Now, you don’t drive up, place your order and drive out again 45 seconds later with your grub. You leave your car there in the window and wait for them to cook your food. Sometimes, if the line is four deep, they  might have you pull into the parking lot for a spell. My boys and I always get the seasoned fries … heavenly.

Inside, there are photos of the building when it was new. You can get hand-scooped ice cream from a tub in the cooler, or you can get the soft stuff from the machine. I think they even have chocolate dip for the soft cones. There are flavored candy sticks – the straight candy cane style, with different flavors that you can suck on until they make a sharp point at the end.

There are booths, black and white checkered floors … and even if it is new, even if it wasn’t there when your grandparent’s were teens, is sure FEELS like it was.
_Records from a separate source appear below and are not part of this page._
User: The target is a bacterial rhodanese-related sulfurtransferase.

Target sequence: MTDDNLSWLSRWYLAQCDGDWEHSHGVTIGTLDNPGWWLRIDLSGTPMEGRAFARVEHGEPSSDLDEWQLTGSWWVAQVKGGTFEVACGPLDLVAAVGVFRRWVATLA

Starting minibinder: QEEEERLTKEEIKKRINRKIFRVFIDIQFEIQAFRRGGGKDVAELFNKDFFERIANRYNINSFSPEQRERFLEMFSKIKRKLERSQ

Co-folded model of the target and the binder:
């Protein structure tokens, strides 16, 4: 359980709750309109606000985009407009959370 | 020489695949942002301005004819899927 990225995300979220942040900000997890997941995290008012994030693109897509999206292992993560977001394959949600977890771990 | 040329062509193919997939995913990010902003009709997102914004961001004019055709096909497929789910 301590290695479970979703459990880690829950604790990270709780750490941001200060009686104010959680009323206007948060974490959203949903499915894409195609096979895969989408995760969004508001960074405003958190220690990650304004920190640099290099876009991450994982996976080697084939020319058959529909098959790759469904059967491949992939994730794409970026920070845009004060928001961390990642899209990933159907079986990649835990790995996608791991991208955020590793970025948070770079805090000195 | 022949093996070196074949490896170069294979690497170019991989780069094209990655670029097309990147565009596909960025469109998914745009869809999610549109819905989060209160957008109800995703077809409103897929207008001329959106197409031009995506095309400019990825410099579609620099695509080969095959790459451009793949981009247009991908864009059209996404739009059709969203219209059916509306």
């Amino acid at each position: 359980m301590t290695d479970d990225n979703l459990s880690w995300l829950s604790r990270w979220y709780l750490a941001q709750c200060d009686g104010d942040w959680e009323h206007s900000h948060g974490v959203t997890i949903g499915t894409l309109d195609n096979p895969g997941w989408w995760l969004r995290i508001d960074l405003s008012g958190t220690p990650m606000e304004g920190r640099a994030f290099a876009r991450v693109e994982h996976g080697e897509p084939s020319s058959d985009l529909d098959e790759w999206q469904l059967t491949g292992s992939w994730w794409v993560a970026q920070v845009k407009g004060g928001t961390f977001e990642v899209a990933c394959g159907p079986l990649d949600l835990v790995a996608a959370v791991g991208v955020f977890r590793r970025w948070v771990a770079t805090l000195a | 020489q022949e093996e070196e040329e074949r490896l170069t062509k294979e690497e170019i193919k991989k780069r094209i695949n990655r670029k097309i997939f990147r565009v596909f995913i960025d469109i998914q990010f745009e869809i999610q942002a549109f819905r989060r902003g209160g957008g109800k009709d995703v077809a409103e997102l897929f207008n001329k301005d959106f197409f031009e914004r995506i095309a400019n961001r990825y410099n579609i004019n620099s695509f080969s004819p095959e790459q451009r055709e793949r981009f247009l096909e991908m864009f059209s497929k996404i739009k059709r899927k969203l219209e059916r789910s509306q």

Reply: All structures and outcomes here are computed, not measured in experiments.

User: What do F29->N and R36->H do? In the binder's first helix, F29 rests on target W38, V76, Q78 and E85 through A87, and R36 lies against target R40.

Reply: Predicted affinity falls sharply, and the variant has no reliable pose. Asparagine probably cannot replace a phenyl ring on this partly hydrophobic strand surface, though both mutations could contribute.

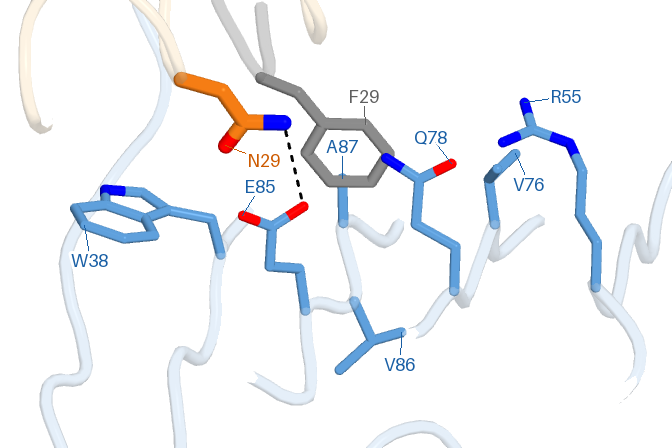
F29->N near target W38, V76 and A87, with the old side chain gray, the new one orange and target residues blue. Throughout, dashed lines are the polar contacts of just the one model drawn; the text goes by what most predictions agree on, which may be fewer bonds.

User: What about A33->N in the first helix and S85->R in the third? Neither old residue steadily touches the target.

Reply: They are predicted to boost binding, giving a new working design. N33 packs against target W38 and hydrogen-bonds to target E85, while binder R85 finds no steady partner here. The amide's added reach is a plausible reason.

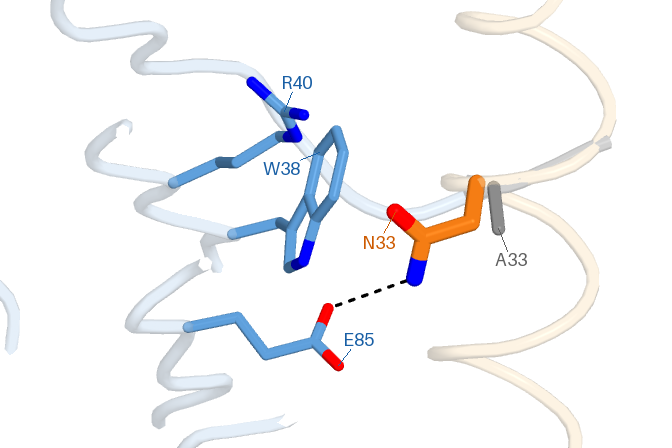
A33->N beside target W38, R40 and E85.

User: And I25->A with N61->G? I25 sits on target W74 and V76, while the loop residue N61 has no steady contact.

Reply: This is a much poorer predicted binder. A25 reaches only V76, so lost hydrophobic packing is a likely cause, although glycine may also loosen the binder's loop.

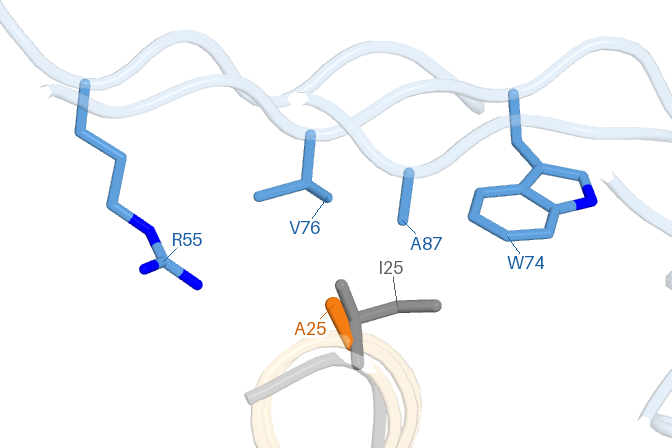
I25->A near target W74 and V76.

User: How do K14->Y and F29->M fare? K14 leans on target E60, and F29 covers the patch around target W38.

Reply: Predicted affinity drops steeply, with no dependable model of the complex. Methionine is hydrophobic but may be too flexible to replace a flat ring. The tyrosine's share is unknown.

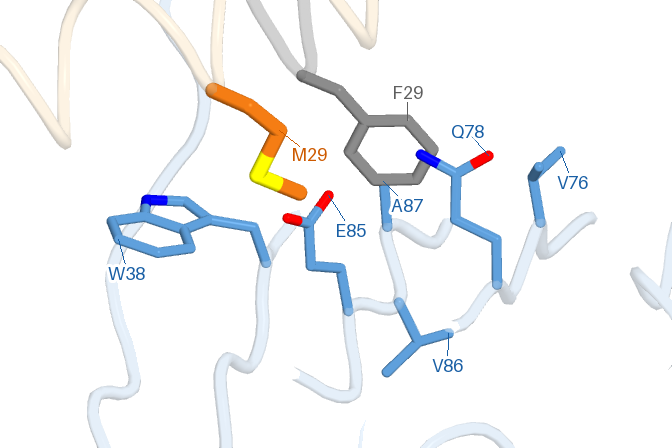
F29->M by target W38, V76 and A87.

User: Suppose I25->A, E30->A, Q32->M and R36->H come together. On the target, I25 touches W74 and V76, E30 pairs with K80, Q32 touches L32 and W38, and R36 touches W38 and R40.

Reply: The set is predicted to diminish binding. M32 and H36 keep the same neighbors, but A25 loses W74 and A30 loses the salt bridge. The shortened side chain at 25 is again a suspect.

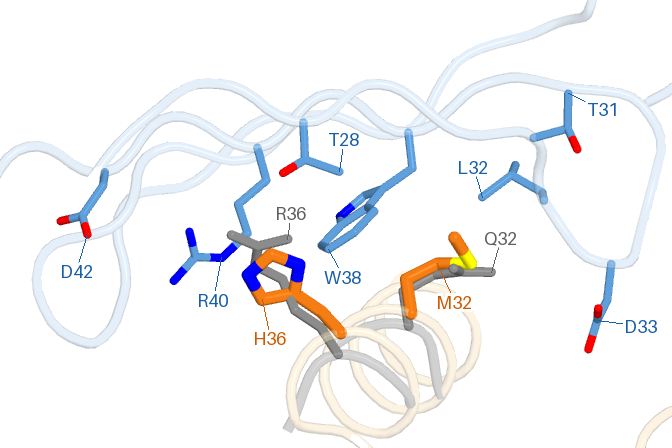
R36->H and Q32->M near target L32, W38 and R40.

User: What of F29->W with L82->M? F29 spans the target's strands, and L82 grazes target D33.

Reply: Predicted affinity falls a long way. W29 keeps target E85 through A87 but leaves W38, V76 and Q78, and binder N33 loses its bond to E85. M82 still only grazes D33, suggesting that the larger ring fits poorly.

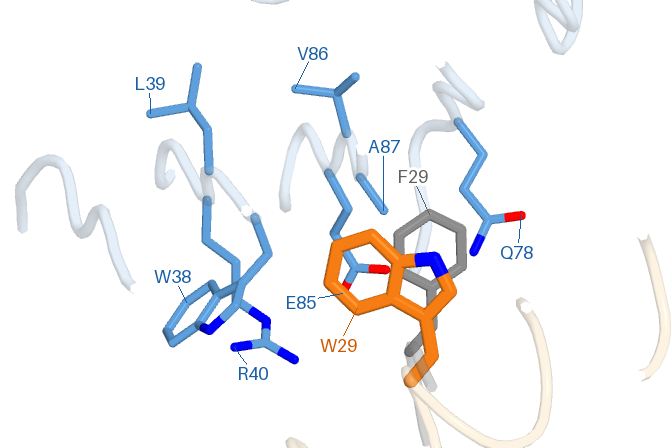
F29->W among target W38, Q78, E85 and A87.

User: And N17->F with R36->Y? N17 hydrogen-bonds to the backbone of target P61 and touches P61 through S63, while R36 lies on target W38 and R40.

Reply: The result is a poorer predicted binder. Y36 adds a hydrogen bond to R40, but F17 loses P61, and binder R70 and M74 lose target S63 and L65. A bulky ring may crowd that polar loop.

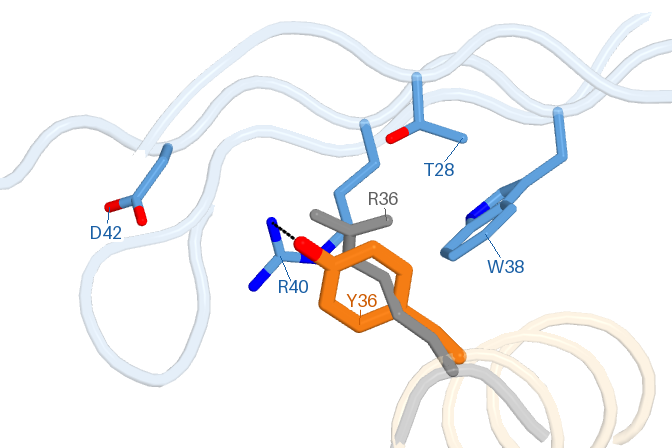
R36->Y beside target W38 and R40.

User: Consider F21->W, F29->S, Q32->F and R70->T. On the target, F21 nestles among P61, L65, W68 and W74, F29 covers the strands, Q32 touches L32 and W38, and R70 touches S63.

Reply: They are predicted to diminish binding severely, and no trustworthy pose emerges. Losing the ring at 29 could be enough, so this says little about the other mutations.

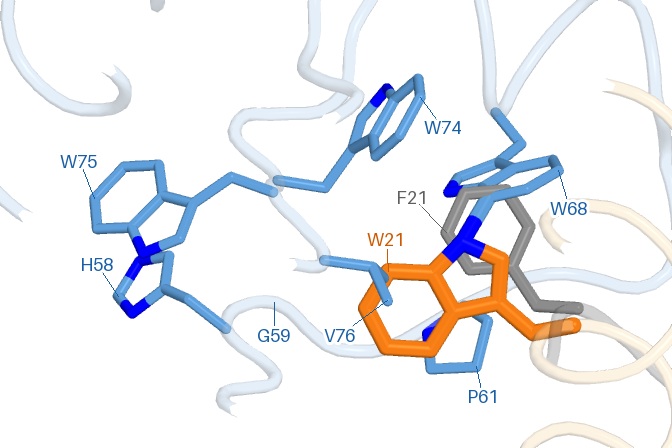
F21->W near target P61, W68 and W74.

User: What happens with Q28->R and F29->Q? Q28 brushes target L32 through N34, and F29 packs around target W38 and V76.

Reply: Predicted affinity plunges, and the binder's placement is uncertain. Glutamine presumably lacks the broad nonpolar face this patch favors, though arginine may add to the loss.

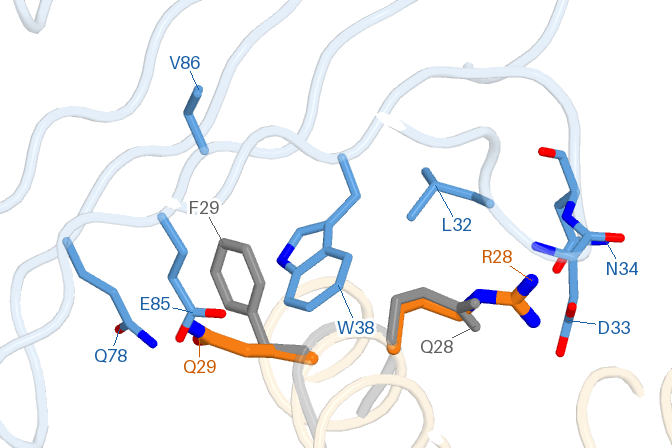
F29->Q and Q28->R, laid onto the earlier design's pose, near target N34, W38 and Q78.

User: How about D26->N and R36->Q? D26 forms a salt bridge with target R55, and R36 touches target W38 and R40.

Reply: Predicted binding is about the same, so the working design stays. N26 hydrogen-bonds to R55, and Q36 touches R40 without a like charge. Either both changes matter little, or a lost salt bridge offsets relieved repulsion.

In the summer the kids sit outside on the picnic tables, eating their ice-cream cones and being cool. The old high school used to be down the street, before they build the new one and then a new elementary school and now the town seems quieter, the kids are mostly bussed out to the new developments to the west, to their new schools. I imagine the business has slowed, now that the area boasts a Five Guy’s, a Sonic, and a Wendy’s within three miles.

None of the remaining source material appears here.